Quips Bernstein, “They seem very rigid with respect to language that benefits them while being very flexible when it comes to such things as paying us per the contract-language terms.”
Says Roach, “Really, the contract does not mean much unless you, or the GC, plan to sue.”
Antone has been around this block a few times. He says, “Most contracts are quite horrendous. Everything is the sub’s fault. Here’s my advice: If in the pre-construction meeting, the PM is reading the contract line by line, then you’re in trouble. If the GC is planning to enforce every clause from day one, you’ll have a really tough time. Trust and performance will keep that agreement in the filing cabinet, but of course you must know precisely what you’ve signed.”

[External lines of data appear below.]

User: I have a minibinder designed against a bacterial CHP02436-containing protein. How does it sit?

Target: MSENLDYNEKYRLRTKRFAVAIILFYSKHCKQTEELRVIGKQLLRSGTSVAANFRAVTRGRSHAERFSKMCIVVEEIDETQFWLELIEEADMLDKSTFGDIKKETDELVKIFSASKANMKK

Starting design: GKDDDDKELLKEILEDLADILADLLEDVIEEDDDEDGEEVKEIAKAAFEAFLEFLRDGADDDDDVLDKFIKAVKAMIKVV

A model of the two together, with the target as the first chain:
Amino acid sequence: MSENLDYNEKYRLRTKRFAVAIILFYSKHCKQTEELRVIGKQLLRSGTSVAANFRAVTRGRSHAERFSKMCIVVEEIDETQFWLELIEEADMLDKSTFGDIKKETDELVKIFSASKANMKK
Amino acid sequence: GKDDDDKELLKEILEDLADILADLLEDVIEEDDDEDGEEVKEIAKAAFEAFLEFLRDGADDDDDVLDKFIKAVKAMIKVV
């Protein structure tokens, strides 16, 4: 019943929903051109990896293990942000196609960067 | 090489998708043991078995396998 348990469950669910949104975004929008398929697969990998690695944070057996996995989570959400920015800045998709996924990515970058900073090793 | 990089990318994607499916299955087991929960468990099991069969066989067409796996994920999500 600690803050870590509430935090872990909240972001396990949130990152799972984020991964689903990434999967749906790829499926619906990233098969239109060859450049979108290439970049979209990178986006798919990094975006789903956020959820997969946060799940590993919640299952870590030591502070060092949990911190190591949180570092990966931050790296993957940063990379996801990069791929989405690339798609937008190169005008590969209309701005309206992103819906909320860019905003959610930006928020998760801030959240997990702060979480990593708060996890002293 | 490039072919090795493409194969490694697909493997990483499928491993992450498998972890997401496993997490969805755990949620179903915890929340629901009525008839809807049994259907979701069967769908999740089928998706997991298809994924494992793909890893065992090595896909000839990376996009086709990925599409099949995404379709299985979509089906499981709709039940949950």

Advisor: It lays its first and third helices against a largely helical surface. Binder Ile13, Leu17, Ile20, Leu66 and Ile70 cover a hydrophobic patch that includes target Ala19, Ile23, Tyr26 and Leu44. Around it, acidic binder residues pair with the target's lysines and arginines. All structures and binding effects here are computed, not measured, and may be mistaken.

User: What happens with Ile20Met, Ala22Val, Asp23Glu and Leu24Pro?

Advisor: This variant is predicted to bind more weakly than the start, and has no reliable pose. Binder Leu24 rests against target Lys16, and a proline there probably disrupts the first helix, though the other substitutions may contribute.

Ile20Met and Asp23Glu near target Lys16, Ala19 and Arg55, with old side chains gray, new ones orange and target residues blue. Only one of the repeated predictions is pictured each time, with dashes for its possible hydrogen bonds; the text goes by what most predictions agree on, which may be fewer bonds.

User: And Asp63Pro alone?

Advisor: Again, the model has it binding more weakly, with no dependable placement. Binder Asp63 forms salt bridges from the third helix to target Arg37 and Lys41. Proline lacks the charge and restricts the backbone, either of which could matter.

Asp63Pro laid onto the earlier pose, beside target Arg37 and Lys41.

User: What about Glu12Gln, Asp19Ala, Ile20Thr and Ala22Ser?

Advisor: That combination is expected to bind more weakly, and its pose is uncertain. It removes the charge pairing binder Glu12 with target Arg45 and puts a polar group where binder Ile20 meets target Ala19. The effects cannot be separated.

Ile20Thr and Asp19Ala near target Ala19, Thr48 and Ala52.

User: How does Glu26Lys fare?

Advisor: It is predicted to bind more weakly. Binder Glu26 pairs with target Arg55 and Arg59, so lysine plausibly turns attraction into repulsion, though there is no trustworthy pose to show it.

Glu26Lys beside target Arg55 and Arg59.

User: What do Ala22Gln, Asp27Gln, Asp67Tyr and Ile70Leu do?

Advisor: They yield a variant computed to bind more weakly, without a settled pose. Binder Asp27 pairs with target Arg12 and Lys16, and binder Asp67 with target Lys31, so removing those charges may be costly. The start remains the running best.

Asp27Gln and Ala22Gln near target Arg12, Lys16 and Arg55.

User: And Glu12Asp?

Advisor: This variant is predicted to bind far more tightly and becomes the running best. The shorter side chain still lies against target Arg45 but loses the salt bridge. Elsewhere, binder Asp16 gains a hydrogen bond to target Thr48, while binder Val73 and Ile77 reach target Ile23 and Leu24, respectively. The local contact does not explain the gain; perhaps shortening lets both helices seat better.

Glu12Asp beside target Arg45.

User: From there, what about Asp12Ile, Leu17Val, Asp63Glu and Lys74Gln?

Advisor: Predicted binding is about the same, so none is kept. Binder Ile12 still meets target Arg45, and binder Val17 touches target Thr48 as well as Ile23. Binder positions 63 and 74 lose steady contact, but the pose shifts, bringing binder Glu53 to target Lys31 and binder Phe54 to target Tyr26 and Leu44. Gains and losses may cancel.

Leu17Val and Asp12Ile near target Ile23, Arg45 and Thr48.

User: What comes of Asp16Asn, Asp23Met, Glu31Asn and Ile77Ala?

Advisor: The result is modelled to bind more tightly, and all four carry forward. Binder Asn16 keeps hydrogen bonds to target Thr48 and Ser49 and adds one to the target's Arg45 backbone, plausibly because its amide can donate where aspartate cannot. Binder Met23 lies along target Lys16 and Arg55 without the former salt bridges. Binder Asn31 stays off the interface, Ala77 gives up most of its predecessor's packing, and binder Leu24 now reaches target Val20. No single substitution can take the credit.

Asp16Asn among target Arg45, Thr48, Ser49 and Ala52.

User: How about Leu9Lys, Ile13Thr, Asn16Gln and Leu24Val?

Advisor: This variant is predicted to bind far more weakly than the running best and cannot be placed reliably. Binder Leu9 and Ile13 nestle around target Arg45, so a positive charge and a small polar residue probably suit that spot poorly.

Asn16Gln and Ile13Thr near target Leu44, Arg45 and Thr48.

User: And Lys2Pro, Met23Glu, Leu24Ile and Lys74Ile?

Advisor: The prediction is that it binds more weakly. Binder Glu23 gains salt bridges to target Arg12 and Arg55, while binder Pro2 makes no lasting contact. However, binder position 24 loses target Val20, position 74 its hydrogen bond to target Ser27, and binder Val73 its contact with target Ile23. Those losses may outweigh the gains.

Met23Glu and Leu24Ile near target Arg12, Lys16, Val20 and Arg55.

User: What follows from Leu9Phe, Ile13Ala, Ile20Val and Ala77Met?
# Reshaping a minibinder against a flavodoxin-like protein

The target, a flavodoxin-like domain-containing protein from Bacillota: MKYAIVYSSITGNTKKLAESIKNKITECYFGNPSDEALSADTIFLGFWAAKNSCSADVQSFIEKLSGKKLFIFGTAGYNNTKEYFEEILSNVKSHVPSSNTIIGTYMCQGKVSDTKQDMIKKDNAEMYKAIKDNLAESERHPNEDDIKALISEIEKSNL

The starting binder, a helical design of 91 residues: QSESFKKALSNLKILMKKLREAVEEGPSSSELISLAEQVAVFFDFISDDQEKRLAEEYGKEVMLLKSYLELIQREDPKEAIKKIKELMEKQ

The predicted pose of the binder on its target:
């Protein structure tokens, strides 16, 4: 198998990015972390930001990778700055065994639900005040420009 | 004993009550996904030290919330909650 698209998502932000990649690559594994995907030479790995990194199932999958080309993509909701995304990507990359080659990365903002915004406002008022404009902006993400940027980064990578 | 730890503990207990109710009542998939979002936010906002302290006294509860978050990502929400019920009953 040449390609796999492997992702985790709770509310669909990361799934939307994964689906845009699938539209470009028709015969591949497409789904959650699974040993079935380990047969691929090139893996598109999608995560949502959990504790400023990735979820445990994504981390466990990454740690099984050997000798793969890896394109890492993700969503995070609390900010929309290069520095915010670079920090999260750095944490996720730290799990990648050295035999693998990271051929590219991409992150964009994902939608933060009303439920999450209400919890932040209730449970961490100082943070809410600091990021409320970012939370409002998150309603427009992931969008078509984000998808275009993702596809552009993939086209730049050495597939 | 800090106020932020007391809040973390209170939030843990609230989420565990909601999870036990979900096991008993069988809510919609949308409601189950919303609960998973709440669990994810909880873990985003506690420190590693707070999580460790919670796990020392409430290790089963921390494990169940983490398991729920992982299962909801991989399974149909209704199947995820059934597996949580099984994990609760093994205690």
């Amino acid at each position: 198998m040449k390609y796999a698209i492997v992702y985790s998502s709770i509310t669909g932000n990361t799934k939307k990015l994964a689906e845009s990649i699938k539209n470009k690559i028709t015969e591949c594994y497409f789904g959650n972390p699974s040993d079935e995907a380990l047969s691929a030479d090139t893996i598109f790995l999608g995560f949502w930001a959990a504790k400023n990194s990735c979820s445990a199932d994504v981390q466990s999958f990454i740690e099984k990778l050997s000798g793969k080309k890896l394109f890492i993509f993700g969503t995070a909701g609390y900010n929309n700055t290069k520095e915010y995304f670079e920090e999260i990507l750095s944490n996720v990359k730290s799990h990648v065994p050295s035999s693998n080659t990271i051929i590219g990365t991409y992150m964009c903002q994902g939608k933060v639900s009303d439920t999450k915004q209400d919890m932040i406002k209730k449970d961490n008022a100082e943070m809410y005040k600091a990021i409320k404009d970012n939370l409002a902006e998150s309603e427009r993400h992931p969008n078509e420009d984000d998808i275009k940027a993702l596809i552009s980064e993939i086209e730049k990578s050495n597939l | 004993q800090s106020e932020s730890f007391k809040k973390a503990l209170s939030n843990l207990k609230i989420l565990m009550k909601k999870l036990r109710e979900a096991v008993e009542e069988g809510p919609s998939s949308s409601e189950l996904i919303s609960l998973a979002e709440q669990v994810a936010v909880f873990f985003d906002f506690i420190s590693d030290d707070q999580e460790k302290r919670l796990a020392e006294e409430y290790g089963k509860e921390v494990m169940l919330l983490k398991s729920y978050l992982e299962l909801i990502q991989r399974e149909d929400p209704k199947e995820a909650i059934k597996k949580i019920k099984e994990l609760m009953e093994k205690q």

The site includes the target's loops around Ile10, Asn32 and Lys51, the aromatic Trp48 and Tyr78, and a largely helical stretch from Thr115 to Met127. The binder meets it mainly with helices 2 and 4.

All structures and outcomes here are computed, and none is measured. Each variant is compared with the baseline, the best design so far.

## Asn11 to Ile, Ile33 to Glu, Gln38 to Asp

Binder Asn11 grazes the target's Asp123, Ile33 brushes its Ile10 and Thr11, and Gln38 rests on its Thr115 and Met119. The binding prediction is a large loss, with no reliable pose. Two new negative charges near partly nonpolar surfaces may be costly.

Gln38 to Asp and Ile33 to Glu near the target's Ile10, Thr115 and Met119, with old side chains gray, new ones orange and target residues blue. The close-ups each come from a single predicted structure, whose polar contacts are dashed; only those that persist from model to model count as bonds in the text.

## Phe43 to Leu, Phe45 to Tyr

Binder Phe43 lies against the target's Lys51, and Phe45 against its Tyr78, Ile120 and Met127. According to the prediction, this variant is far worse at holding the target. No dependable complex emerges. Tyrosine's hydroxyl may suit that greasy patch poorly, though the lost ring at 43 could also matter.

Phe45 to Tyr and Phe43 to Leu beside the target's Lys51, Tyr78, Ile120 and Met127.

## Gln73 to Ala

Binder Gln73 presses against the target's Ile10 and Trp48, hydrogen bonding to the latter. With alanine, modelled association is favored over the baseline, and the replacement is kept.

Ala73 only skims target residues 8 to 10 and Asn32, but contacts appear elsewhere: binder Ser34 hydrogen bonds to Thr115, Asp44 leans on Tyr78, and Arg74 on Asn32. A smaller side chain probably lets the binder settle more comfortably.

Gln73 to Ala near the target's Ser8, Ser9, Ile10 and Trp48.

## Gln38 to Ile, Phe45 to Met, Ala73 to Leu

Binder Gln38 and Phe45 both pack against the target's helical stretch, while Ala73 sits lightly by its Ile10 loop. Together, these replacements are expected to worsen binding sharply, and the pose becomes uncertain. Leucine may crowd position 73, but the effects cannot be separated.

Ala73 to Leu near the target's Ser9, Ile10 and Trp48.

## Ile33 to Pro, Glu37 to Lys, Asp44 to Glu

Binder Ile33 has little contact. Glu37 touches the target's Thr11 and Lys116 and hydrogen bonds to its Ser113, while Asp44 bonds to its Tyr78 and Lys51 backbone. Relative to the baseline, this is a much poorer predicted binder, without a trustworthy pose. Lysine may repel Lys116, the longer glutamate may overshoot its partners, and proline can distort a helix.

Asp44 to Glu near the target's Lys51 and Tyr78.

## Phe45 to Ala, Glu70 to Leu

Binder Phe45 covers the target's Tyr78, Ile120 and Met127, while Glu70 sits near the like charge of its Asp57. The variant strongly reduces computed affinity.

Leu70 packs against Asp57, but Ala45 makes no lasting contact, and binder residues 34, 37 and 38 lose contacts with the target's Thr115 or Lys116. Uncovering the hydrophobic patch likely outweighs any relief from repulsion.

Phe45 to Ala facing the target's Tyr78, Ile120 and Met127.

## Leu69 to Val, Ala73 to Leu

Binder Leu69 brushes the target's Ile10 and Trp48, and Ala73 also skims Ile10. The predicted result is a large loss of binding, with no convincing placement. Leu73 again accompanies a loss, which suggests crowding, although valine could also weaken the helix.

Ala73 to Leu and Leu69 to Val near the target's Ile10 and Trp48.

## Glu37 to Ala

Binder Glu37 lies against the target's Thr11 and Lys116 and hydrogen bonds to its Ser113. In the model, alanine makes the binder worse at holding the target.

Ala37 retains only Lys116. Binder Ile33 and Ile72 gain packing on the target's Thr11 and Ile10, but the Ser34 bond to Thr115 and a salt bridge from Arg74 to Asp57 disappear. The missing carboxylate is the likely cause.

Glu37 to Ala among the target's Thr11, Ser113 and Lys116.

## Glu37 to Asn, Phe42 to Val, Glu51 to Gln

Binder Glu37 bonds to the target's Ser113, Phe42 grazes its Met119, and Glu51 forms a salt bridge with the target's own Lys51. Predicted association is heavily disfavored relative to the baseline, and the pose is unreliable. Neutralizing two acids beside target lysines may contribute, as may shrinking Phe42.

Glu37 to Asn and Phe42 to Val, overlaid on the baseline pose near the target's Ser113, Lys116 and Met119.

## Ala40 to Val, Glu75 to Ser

Steve Winn, corporate credit manager at Marek in Texas, says this: “On commercial and retail work, and even some local public work, the contract is a guide but pretty much stays in the file cabinet unless there’s a major dispute. Once you pull the contract out, you’re no longer in a working relationship and things will go south fast. We negotiate as best as we can for [probable bad] scenarios but work like hell to keep … the relationship good. I think it was John Maxwell who said, ‘Everything is relationship.’ Relationship is a bond far superior to contract language. At any level in the GC-sub relationship, if that relationship is good, one side will do whatever it can to make things right or to help their counterpart.”
“Public work, especially federal, is a different animal,” Winn continues. “Those GCs tend to stick to the book because they have to, which isn’t necessarily a bad thing because the prime contract and regulations lay everything out for you. If you follow the rules (and have a good bid), you should do fine.”
It would stand to reason that with the construction economy back on track, the subs now have more leverage with the GCs during contract negotiations. But is it really a sellers’ market?
From Lorch’s standpoint, “In Las Vegas, although our revenue has increased since the downturn, there is still quite a bit of competition and our customers know that it is still a buyer’s market. We are not seeing a significant ability to negotiate terms.”
Arrington is in a better position. “Contractors that have insurance, bonding and can pay for materials, call the shots now,” he says.
Says Biddle, “Current manpower leverage is quite effective. We can tell them that if they don’t provide signed change orders, we will cut manpower and when we do, they may not have them back when they want them.”
Winn observes, “If the market is so hot that you’re turning away jobs, you’re certainly in the driver’s seat when it comes to the contract, though I think even in downturn cycles, subs today are more aware of the risks they buy into when they sign a contract.”
Zaretzky adds this: “Today we can afford to insist on fair contracts that don’t forfeit our rights. In lean times, in a buyers’ market, the GC has more leverage to demand that you accept all their terms and conditions.”
Some final bits of advice, this from DeHorn: “Having a good estimate up front is key to staying out of disputes, but you also have to have good people in the field who know what to look out for and who can spot where potential disputes might arise.”
“Having long-term relationships with GCs always help,” he adds. “That way, you know what they want, and they know what you can do.”
And finally, both Winn at Marek and John Kirk, owner of Kirk Builders in California, remind us of the old contractor adage, “I’d rather have a bad contract with a good contractor than a good contract with a bad contractor.”
And as Winn adds, you need to look for character when choosing customers.
That way, you probably won’t have to kill any lawyers.
California-based Ulf Wolf is the senior writer at Words & Images.